Eröffnet wurde die Institution am 19. November 1978. Ihr Gründer Léonard Gianadda widmete sie seinem Bruder Pierre Gianadda, der 1976 bei einem Flugzeugunfall ums Leben kam.

Von Beginn weg setzte die Fondation auf grosse Namen. Von Pablo Picasso, Pierre-Auguste Renoir, Henri de Toulouse-Lautrec, Paul Cézanne, Marc Chagall, Balthus, August Rodin, Claude Monet, Vincent van Gogh und anderen Berühmtheiten zeigte das Museum grosse Überblicksausstellungen.
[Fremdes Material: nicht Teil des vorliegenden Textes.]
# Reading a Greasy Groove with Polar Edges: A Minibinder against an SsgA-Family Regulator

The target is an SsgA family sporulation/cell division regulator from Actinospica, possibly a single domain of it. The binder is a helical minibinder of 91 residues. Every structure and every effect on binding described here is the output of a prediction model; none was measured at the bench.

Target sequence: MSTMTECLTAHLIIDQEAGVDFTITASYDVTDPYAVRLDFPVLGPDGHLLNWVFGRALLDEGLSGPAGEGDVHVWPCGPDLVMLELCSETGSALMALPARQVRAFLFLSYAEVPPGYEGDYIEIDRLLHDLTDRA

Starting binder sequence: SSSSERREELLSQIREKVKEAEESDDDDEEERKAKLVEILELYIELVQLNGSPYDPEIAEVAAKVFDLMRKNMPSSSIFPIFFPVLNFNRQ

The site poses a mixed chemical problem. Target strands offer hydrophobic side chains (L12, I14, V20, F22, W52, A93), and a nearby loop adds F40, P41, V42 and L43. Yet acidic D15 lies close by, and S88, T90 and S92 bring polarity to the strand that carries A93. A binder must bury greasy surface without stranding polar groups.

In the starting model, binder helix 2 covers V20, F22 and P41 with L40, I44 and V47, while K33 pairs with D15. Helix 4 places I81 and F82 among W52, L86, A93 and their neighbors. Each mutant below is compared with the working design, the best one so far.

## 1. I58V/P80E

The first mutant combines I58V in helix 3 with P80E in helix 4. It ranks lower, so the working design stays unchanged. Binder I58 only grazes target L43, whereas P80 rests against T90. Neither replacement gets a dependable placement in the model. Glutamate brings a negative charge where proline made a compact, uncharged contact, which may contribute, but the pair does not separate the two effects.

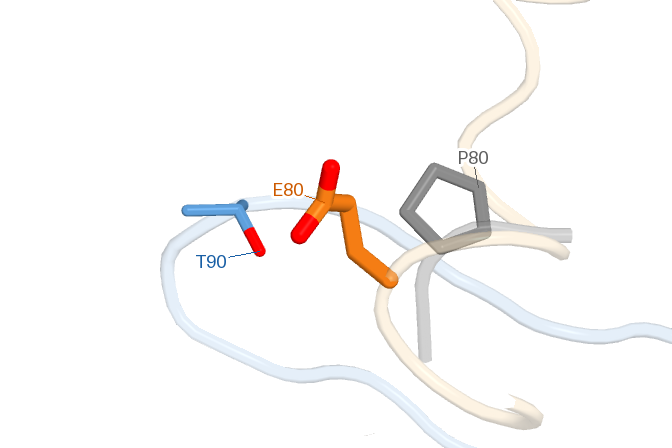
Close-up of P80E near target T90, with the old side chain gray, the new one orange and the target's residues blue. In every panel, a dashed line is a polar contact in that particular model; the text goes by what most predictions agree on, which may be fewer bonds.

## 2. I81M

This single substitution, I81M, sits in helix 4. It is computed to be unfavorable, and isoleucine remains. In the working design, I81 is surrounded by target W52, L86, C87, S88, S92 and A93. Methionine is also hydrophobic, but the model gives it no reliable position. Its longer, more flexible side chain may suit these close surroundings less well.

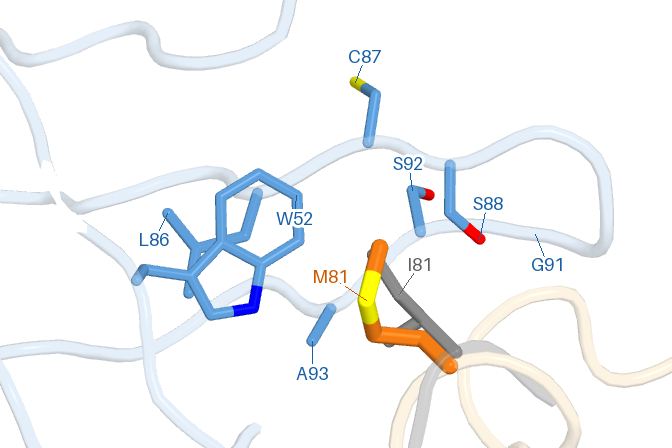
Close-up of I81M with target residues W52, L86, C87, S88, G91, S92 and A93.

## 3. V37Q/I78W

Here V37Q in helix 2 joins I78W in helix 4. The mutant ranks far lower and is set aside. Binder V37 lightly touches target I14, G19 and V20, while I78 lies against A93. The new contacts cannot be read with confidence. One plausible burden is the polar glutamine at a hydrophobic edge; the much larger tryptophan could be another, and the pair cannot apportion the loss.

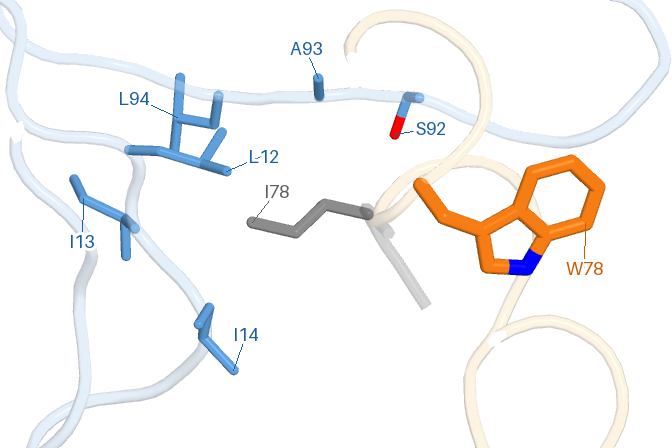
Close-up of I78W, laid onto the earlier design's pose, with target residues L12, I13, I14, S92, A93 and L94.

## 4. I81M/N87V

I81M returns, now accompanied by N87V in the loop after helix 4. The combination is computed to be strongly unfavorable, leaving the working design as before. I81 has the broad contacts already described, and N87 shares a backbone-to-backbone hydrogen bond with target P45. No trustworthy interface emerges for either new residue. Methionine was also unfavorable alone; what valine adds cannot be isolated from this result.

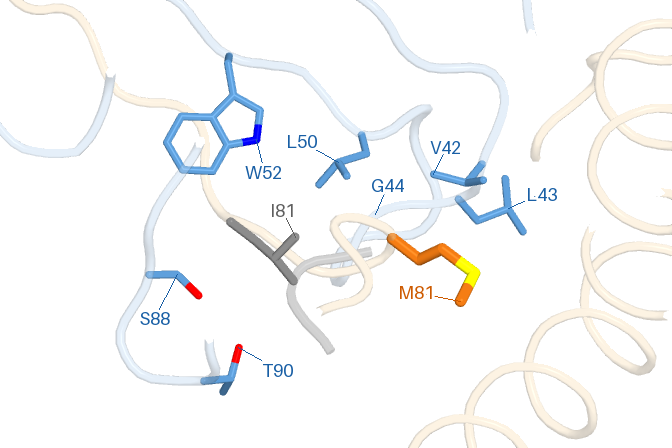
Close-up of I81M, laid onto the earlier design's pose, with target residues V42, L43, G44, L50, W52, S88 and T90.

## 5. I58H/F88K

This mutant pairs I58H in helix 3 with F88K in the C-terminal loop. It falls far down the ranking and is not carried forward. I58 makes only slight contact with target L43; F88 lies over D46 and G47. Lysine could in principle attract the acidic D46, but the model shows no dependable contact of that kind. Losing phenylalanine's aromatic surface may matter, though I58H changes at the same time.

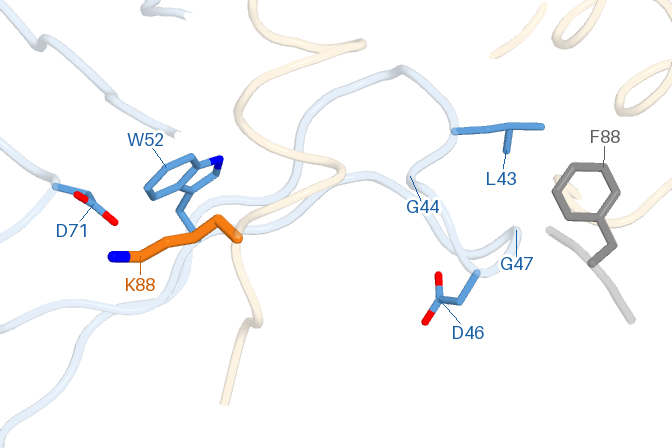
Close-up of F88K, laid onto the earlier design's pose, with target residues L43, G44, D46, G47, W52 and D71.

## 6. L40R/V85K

Damit lockte es jeden Tag durchschnittlich fast 700 Besucherinnen und Besucher an.

Schweizer Kunst war selten vertreten. Eine Ausnahme war der Luzerner Maler, Grafiker und Bildhauer Hans Erni (1909-2015), den die Fondation zu dessen 100. Geburtstag mit einer grossen Schau würdigte. Tagtäglich arbeite Erni "hellsichtig" und "kämpferisch" an seinem Werk, schrieb der Kurator Dominique Rouiller damals.

Eine grosse gemeinsame Ausstellung mit Werken von Auguste Rodin und Alberto Giacometti plant die Fondation auch für das kommende Jahr. Ein Jahr darauf konzentriert sich die Fondation auf die Sammlung von Christoph Blocher, der Léonard Gianadda bei der Auswahl eine Carte Blanche zugesichert hat.